Truss appears to have a political philosophy - a clone of Thatcher - but she is actually several reconstructions. She wasn't just a Liberal Democrat but the President of them at Oxford. She was pro-European Union - kept her in with Cameron as Prime Minister - and then was Brexit reborn, keeping her in with Johnson.

I don't know if she'll be continuity Johnson or apply an irrelevant dogma: rather, I think she will be overwhelmed and make allies and supporters very irritated.

She is yet another third-rate politician come to the top via some peculiar route.

Priti Patel didn't stand for the leadership because she surely calculated that the next Tory leader will be overwhelmed and short-lived. Better to do a bit of opposition and make an appeal, for people to elect their MPs when she stands as leader.

Truss begins her time in office after the government has been asleep at the wheel, as anxious worrying has increased among the public. She and Sunak have indulged in something that should have been sorted out quickly. So there'll be no 'honeymoon period' but a disgust with the delay. What she does early on will matter, but so far she has suggested policies in the realm of fantasy.

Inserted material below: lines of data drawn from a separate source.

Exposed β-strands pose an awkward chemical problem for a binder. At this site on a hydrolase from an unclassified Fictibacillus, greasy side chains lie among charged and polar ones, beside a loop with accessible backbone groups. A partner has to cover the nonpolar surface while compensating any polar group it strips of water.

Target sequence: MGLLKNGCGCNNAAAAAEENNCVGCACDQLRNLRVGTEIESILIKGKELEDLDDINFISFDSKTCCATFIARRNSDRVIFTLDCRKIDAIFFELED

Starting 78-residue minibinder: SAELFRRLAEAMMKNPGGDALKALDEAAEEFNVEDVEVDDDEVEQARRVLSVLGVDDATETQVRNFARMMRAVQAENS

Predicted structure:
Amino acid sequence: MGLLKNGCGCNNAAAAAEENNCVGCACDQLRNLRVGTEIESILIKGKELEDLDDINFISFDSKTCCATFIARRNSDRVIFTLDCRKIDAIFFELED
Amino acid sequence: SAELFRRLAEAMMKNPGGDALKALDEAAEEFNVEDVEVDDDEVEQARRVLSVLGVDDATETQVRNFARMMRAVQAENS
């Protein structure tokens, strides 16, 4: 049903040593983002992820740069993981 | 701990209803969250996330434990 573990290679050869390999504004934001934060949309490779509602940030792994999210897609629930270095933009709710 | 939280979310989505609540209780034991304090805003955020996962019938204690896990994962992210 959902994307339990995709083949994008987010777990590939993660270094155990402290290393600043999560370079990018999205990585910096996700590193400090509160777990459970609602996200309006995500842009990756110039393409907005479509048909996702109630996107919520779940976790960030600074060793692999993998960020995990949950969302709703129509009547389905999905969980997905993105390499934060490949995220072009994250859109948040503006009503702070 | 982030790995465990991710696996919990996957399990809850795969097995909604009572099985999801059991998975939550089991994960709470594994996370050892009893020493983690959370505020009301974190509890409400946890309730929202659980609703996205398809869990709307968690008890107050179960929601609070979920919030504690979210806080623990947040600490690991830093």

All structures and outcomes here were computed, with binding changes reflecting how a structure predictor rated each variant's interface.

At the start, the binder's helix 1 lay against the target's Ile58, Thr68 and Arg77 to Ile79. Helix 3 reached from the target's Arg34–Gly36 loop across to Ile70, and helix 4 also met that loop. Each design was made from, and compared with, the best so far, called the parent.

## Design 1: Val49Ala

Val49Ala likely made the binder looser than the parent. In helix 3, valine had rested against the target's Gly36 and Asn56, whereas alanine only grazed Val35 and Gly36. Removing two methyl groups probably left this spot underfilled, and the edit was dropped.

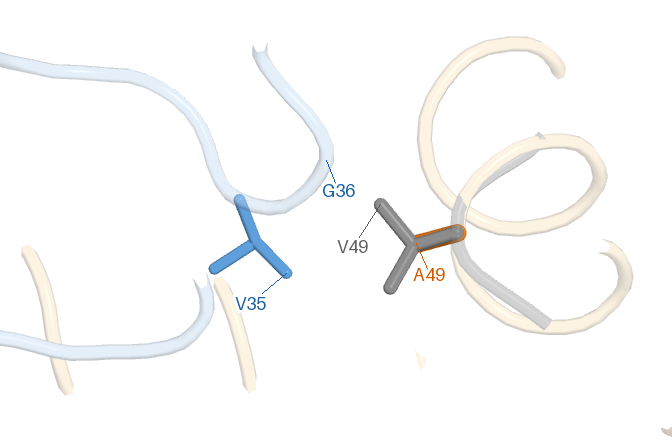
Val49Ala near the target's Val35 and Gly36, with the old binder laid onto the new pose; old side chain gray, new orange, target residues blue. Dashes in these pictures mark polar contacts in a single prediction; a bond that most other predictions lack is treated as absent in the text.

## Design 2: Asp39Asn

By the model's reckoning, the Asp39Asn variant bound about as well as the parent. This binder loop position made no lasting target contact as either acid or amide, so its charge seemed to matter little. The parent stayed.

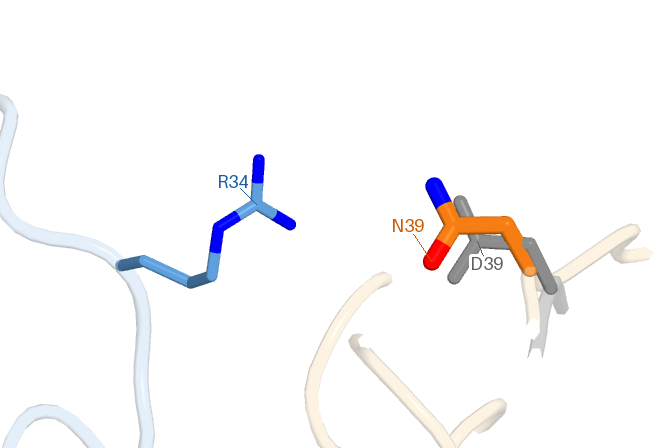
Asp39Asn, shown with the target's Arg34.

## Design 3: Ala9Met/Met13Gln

She may offer Sunak a role in government but, after all he has said, he couldn't stand up for policies he has said are reckless. She then has many favours to reward. Her government will likely be narrow in personnel. But if she does the other thing, as in what is necessary, she will look quickly like a liar.

But then Sir Keir Starmer was elected by a membership with many left wing promises, and has pretty much dropped the lot of them. The result - with support of his MPs even as 96,000 ended their Labour Party membership - is likely to be he wins the next General Election even with a minority government. He'll take many seats back and some, the Liberal Democrats will take others, and the Scottish Nationalists more or less keep theirs. Hello Liz Truss and, with good fortune, it will be goodbye soon.